In 2007, Heinrich completed his first full colour children’s book “The Goblins Picnic” for Little Hare Books, which was published in the US, UK, Europe, Israel and Australasia. He also created the CD art and website for the debut album of Dead Day Sun – today known as the Ruby Tigers – then still a young independent band from the Gold Coast who won the Coke Live competition that year.
Heinrich eventually left Inprint Design in 2008, to take up a lecturing position in digital arts and web developing at Cambridge International College back in the city. After only one semester of teaching, Dave was soon promoted to Course Coordinator, but the Medical Illustration and Media unit of Flinders Medical Centre remained keen to secure his services. They had continued to woo him after he had left Inprint Design, and by April 2009 they finally got their man.
Today, Heinrich remains employed by the Flinders University at the hospital as the art director of the unit. He has never been more active in his home studio however, collaborating with John Englehardt on multimedia illustrations for the stage screens of Australian hiphop act the Hilltop Hoods’ “State of the Art” world tour, in late 2009.
In 2010 Heinrich began working as a concept artist for Melbourne independent filmmaker Robert Jukic’s “Sacrifice” project, as well as returning to comicbooks once again as a contributor to and designer of a new Australian anthology comicbook called “Decay” - published by DK Productions.
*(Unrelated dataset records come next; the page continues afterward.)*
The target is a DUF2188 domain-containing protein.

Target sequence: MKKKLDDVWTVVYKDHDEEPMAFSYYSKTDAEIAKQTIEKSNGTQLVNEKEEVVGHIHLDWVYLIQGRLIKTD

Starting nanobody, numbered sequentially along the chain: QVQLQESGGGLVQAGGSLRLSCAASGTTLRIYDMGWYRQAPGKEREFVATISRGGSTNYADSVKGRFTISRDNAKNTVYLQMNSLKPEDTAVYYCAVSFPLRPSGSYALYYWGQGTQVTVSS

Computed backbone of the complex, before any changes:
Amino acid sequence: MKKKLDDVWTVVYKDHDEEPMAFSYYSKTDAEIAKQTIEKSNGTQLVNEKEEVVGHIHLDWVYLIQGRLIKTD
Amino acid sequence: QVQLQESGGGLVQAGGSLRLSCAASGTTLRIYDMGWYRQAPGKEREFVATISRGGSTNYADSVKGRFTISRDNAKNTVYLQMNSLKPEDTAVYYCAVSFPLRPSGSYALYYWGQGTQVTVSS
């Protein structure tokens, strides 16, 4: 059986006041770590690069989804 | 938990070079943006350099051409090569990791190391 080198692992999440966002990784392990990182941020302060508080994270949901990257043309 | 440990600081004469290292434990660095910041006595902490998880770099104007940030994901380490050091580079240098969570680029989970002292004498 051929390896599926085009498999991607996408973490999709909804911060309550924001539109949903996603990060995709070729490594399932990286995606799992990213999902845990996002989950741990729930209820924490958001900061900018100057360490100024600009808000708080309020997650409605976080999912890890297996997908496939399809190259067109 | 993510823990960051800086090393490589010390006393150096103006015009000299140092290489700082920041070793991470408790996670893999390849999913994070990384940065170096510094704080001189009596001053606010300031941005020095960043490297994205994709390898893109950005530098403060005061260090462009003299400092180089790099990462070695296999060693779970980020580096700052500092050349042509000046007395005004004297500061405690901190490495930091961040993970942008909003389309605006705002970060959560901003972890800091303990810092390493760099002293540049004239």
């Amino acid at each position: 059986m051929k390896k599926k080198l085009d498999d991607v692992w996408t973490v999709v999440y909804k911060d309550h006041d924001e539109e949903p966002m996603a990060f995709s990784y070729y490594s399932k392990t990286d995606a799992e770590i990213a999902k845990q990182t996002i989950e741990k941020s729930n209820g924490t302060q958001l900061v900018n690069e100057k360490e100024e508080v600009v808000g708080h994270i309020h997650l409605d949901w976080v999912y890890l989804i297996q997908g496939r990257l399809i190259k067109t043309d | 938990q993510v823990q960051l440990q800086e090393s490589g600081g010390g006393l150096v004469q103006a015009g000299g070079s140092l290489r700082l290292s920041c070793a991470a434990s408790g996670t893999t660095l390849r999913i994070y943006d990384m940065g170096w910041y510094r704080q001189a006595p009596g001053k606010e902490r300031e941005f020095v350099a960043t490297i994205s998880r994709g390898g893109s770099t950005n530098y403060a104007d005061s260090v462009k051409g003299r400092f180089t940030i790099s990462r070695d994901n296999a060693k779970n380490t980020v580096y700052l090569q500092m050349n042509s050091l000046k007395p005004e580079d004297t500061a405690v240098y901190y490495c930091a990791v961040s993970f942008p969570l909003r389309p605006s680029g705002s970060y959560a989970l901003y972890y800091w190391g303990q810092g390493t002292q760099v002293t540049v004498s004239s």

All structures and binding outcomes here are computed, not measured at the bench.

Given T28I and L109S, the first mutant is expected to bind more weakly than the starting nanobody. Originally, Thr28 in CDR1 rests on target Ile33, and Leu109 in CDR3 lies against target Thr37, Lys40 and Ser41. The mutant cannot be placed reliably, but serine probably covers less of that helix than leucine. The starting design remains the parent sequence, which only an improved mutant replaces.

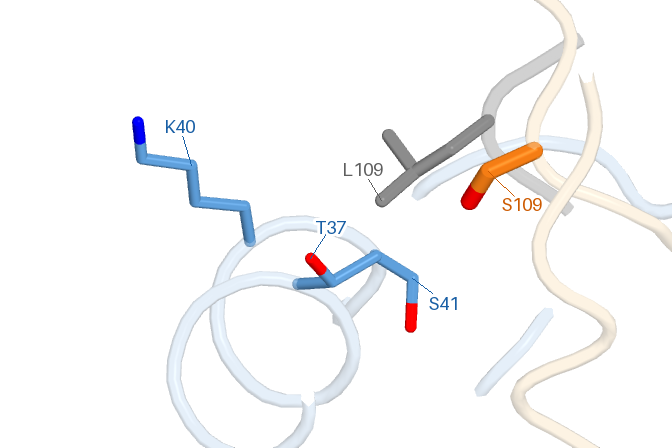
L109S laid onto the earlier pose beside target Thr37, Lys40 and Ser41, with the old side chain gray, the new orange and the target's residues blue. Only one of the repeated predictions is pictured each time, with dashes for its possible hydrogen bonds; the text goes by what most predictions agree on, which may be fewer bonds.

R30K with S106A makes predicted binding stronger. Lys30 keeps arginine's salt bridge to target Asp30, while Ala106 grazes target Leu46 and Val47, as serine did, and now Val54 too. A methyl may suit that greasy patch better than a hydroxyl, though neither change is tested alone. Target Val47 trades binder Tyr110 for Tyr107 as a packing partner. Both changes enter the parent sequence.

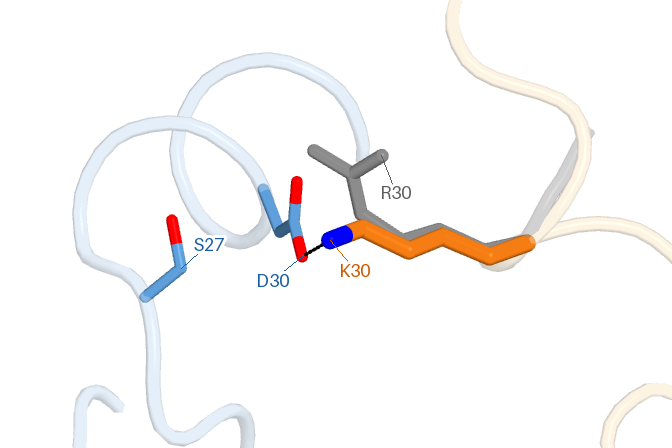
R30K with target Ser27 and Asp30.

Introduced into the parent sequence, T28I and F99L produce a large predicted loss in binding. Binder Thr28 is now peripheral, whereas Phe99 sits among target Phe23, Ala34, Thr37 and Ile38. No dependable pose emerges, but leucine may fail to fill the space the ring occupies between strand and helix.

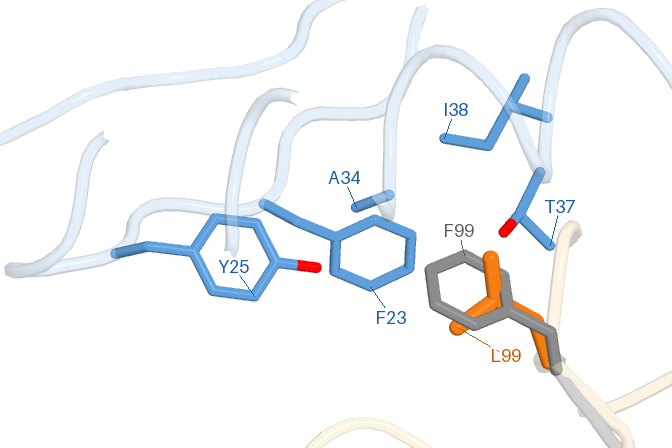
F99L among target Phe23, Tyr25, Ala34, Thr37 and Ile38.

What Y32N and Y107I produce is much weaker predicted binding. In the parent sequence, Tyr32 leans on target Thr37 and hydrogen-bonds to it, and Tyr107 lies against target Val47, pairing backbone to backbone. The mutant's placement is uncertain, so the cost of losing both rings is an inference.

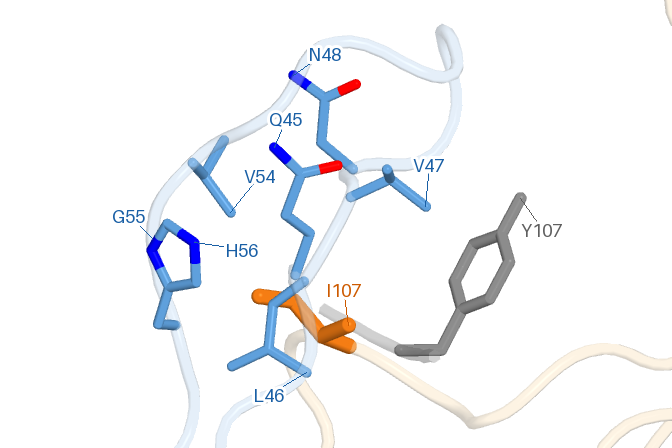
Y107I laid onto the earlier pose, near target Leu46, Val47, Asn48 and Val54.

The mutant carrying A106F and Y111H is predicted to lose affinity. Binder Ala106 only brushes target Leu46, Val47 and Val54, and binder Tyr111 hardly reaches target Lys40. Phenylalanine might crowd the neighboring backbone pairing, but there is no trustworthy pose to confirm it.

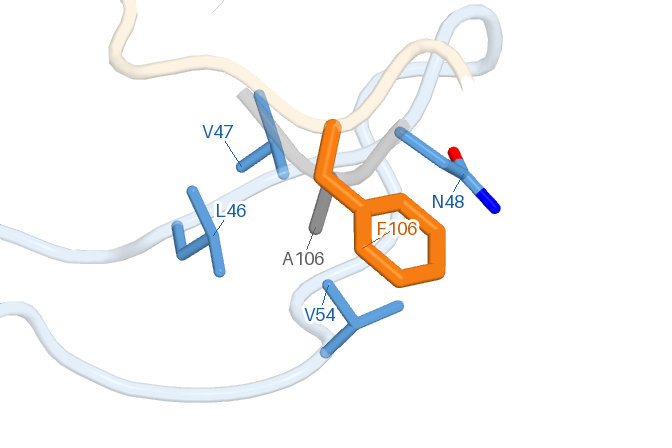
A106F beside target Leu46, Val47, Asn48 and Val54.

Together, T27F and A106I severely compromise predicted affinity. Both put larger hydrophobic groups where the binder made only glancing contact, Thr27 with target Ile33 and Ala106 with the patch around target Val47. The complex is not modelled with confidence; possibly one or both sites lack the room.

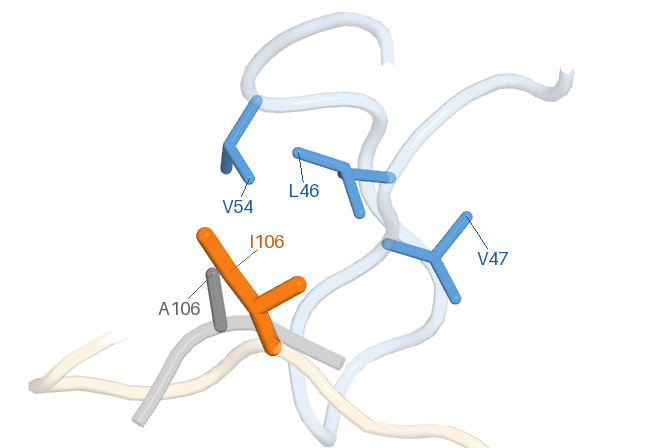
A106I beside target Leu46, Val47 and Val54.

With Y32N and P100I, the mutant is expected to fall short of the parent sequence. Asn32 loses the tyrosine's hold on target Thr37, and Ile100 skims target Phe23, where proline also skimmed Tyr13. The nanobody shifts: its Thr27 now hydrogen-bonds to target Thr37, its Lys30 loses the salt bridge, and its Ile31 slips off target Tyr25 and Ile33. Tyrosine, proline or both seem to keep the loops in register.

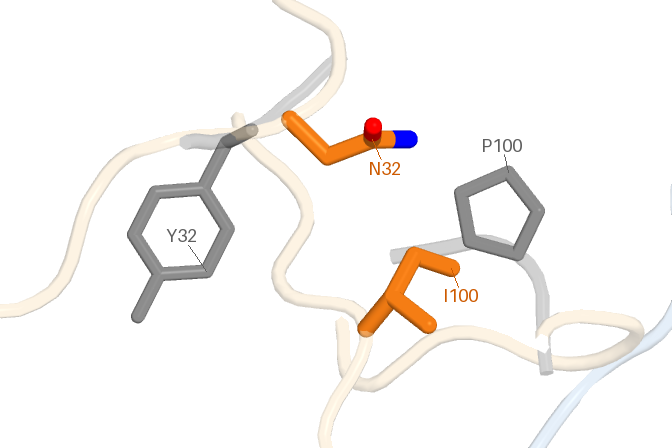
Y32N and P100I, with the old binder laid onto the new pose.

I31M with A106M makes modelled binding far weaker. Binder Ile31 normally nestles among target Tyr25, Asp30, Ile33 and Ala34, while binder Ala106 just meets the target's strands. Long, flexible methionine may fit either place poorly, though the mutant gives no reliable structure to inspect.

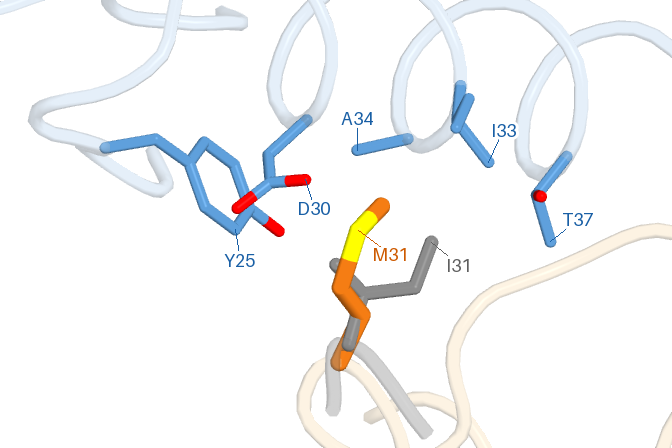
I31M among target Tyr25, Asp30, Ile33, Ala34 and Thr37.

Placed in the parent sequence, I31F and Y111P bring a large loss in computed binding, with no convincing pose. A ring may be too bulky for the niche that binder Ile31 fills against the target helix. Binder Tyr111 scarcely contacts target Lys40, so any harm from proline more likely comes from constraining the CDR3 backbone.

In 2012 he recentlycompleted another children’s book “The Ol' New Moon”, written by Port Lincoln fishing magnate Peter Tudorivic.
His other interests include his 1973 Valiant hardtop, which he enjoys with the Chrysler Car Club of South Australia, for whom he does all the promotional art and manages the club website. He also still loves the South Gawler Football Club, where he played a long time and virtually grew up, acting as their historian and managing their website. Dave enjoys restoring vintage arcade games such as his Williams’ Defender and playing blues harmonica.
He lives with his partner Mandy and her son Zac, and also loves the company of his dogs Ollie and Dexter.